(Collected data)

++++++++++++++++++++

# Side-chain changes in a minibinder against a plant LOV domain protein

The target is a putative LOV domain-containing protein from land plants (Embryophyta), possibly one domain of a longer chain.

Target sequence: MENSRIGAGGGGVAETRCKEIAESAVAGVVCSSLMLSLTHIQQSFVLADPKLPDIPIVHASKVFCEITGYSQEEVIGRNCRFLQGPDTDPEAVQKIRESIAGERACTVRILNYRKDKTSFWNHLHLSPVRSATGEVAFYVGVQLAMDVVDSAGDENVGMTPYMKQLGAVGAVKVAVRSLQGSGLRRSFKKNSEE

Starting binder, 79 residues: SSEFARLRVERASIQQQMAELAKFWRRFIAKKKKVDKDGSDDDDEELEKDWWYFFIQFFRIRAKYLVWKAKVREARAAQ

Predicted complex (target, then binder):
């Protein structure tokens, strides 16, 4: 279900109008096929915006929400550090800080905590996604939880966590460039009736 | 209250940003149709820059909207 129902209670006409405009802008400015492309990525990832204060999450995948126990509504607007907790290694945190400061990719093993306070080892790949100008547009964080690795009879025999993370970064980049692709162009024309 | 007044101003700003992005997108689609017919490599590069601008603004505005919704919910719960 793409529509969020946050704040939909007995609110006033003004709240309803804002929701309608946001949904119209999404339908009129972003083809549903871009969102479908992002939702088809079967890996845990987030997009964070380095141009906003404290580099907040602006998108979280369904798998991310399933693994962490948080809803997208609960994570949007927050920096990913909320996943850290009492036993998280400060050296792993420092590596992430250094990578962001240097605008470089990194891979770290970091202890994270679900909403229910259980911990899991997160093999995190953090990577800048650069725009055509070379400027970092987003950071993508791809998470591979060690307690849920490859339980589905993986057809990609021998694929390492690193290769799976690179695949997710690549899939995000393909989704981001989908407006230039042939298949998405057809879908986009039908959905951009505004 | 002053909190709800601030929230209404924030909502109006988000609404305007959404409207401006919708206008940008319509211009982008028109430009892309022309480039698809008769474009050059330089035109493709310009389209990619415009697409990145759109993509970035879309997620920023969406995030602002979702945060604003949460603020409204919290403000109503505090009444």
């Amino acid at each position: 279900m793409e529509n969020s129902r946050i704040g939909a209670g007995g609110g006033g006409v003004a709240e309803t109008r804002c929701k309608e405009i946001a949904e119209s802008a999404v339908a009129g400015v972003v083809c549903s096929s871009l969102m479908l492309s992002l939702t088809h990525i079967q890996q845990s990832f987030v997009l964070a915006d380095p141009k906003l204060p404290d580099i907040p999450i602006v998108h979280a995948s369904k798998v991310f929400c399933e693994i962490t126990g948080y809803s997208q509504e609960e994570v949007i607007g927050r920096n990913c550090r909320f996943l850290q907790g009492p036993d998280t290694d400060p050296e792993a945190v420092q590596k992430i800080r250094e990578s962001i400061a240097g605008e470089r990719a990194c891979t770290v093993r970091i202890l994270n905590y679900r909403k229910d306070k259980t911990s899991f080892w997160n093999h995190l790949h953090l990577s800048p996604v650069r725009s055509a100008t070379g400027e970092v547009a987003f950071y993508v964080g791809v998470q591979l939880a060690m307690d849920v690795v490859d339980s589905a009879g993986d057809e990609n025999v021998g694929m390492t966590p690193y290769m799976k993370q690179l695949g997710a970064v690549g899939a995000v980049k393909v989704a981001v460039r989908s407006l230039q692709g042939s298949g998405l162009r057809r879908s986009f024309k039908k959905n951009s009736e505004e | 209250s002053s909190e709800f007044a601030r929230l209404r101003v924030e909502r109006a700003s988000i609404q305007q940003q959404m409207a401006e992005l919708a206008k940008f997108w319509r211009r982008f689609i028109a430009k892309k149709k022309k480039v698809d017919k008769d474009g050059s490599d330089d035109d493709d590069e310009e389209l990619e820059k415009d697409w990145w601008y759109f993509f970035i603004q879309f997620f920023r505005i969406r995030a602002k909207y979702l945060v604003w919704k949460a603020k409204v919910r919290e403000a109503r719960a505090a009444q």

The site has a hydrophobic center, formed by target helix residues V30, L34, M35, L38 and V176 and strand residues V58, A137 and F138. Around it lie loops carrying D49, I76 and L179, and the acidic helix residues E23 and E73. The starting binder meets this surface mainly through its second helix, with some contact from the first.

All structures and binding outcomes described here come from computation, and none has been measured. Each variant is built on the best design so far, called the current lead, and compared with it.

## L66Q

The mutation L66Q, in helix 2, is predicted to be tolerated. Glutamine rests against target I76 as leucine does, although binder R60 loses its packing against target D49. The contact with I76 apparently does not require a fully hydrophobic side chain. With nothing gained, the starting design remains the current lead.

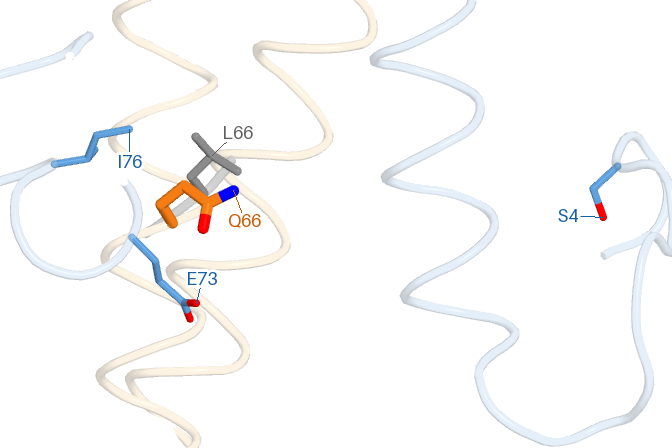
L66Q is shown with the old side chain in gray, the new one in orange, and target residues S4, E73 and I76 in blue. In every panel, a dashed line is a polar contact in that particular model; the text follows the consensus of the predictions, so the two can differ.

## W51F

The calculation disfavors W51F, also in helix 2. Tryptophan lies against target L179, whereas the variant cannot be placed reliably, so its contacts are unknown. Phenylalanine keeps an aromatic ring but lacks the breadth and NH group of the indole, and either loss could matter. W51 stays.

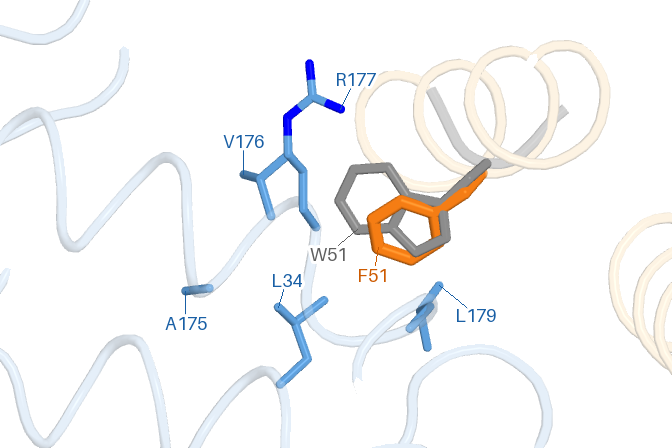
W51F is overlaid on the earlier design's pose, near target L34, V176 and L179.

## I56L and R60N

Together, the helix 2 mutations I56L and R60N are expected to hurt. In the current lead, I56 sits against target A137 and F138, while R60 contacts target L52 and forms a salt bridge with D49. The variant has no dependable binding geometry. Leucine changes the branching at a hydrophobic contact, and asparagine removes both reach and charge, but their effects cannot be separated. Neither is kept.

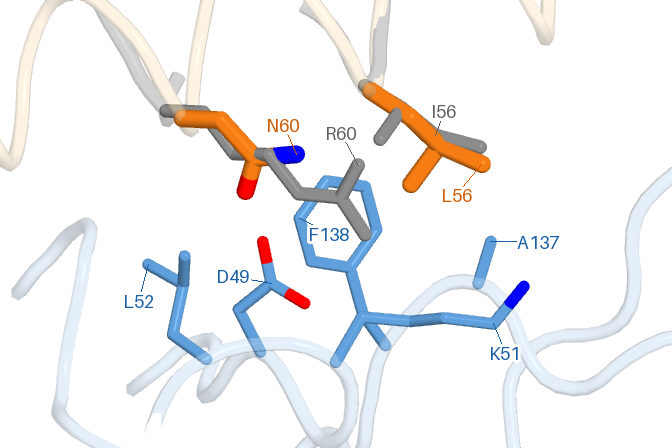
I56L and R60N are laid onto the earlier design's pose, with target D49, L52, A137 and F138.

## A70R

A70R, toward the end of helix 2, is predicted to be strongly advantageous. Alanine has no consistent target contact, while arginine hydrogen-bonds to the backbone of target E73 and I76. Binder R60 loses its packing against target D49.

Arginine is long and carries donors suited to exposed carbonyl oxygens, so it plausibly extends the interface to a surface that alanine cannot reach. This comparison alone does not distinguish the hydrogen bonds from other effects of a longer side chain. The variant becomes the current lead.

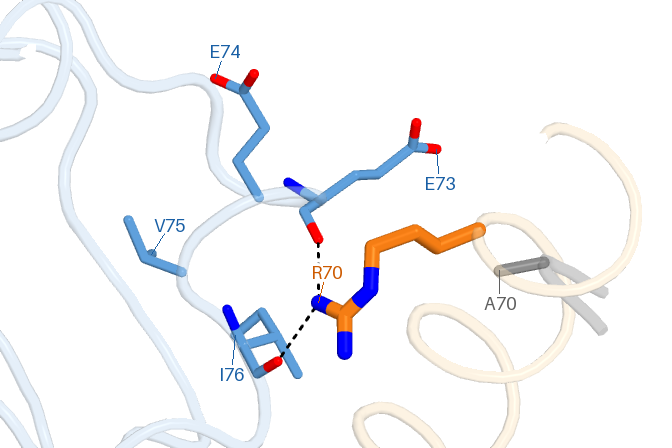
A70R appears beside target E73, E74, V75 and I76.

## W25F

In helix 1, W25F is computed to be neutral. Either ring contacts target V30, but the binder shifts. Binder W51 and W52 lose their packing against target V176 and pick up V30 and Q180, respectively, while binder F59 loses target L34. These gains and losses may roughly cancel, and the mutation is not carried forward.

++++++++++++++++++++

### TASK GOAL
Return each line of the data, keeping its wording exact and omitting pictures.

### TASK ANSWER
# Side-chain changes in a minibinder against a plant LOV domain protein

The target is a putative LOV domain-containing protein from land plants (Embryophyta), possibly one domain of a longer chain.

Target sequence: MENSRIGAGGGGVAETRCKEIAESAVAGVVCSSLMLSLTHIQQSFVLADPKLPDIPIVHASKVFCEITGYSQEEVIGRNCRFLQGPDTDPEAVQKIRESIAGERACTVRILNYRKDKTSFWNHLHLSPVRSATGEVAFYVGVQLAMDVVDSAGDENVGMTPYMKQLGAVGAVKVAVRSLQGSGLRRSFKKNSEE

Starting binder, 79 residues: SSEFARLRVERASIQQQMAELAKFWRRFIAKKKKVDKDGSDDDDEELEKDWWYFFIQFFRIRAKYLVWKAKVREARAAQ

Predicted complex (target, then binder):
């Protein structure tokens, strides 16, 4: 279900109008096929915006929400550090800080905590996604939880966590460039009736 | 209250940003149709820059909207 129902209670006409405009802008400015492309990525990832204060999450995948126990509504607007907790290694945190400061990719093993306070080892790949100008547009964080690795009879025999993370970064980049692709162009024309 | 007044101003700003992005997108689609017919490599590069601008603004505005919704919910719960 793409529509969020946050704040939909007995609110006033003004709240309803804002929701309608946001949904119209999404339908009129972003083809549903871009969102479908992002939702088809079967890996845990987030997009964070380095141009906003404290580099907040602006998108979280369904798998991310399933693994962490948080809803997208609960994570949007927050920096990913909320996943850290009492036993998280400060050296792993420092590596992430250094990578962001240097605008470089990194891979770290970091202890994270679900909403229910259980911990899991997160093999995190953090990577800048650069725009055509070379400027970092987003950071993508791809998470591979060690307690849920490859339980589905993986057809990609021998694929390492690193290769799976690179695949997710690549899939995000393909989704981001989908407006230039042939298949998405057809879908986009039908959905951009505004 | 002053909190709800601030929230209404924030909502109006988000609404305007959404409207401006919708206008940008319509211009982008028109430009892309022309480039698809008769474009050059330089035109493709310009389209990619415009697409990145759109993509970035879309997620920023969406995030602002979702945060604003949460603020409204919290403000109503505090009444």
């Amino acid at each position: 279900m793409e529509n969020s129902r946050i704040g939909a209670g007995g609110g006033g006409v003004a709240e309803t109008r804002c929701k309608e405009i946001a949904e119209s802008a999404v339908a009129g400015v972003v083809c549903s096929s871009l969102m479908l492309s992002l939702t088809h990525i079967q890996q845990s990832f987030v997009l964070a915006d380095p141009k906003l204060p404290d580099i907040p999450i602006v998108h979280a995948s369904k798998v991310f929400c399933e693994i962490t126990g948080y809803s997208q509504e609960e994570v949007i607007g927050r920096n990913c550090r909320f996943l850290q907790g009492p036993d998280t290694d400060p050296e792993a945190v420092q590596k992430i800080r250094e990578s962001i400061a240097g605008e470089r990719a990194c891979t770290v093993r970091i202890l994270n905590y679900r909403k229910d306070k259980t911990s899991f080892w997160n093999h995190l790949h953090l990577s800048p996604v650069r725009s055509a100008t070379g400027e970092v547009a987003f950071y993508v964080g791809v998470q591979l939880a060690m307690d849920v690795v490859d339980s589905a009879g993986d057809e990609n025999v021998g694929m390492t966590p690193y290769m799976k993370q690179l695949g997710a970064v690549g899939a995000v980049k393909v989704a981001v460039r989908s407006l230039q692709g042939s298949g998405l162009r057809r879908s986009f024309k039908k959905n951009s009736e505004e | 209250s002053s909190e709800f007044a601030r929230l209404r101003v924030e909502r109006a700003s988000i609404q305007q940003q959404m409207a401006e992005l919708a206008k940008f997108w319509r211009r982008f689609i028109a430009k892309k149709k022309k480039v698809d017919k008769d474009g050059s490599d330089d035109d493709d590069e310009e389209l990619e820059k415009d697409w990145w601008y759109f993509f970035i603004q879309f997620f920023r505005i969406r995030a602002k909207y979702l945060v604003w919704k949460a603020k409204v919910r919290e403000a109503r719960a505090a009444q």

The site has a hydrophobic center, formed by target helix residues V30, L34, M35, L38 and V176 and strand residues V58, A137 and F138. Around it lie loops carrying D49, I76 and L179, and the acidic helix residues E23 and E73. The starting binder meets this surface mainly through its second helix, with some contact from the first.

All structures and binding outcomes described here come from computation, and none has been measured. Each variant is built on the best design so far, called the current lead, and compared with it.

## L66Q

The mutation L66Q, in helix 2, is predicted to be tolerated. Glutamine rests against target I76 as leucine does, although binder R60 loses its packing against target D49. The contact with I76 apparently does not require a fully hydrophobic side chain. With nothing gained, the starting design remains the current lead.

L66Q is shown with the old side chain in gray, the new one in orange, and target residues S4, E73 and I76 in blue. In every panel, a dashed line is a polar contact in that particular model; the text follows the consensus of the predictions, so the two can differ.

## W51F

The calculation disfavors W51F, also in helix 2. Tryptophan lies against target L179, whereas the variant cannot be placed reliably, so its contacts are unknown. Phenylalanine keeps an aromatic ring but lacks the breadth and NH group of the indole, and either loss could matter. W51 stays.

W51F is overlaid on the earlier design's pose, near target L34, V176 and L179.

## I56L and R60N

Together, the helix 2 mutations I56L and R60N are expected to hurt. In the current lead, I56 sits against target A137 and F138, while R60 contacts target L52 and forms a salt bridge with D49. The variant has no dependable binding geometry. Leucine changes the branching at a hydrophobic contact, and asparagine removes both reach and charge, but their effects cannot be separated. Neither is kept.

I56L and R60N are laid onto the earlier design's pose, with target D49, L52, A137 and F138.

## A70R

A70R, toward the end of helix 2, is predicted to be strongly advantageous. Alanine has no consistent target contact, while arginine hydrogen-bonds to the backbone of target E73 and I76. Binder R60 loses its packing against target D49.

Arginine is long and carries donors suited to exposed carbonyl oxygens, so it plausibly extends the interface to a surface that alanine cannot reach. This comparison alone does not distinguish the hydrogen bonds from other effects of a longer side chain. The variant becomes the current lead.

A70R appears beside target E73, E74, V75 and I76.

## W25F

In helix 1, W25F is computed to be neutral. Either ring contacts target V30, but the binder shifts. Binder W51 and W52 lose their packing against target V176 and pick up V30 and Q180, respectively, while binder F59 loses target L34. These gains and losses may roughly cancel, and the mutation is not carried forward.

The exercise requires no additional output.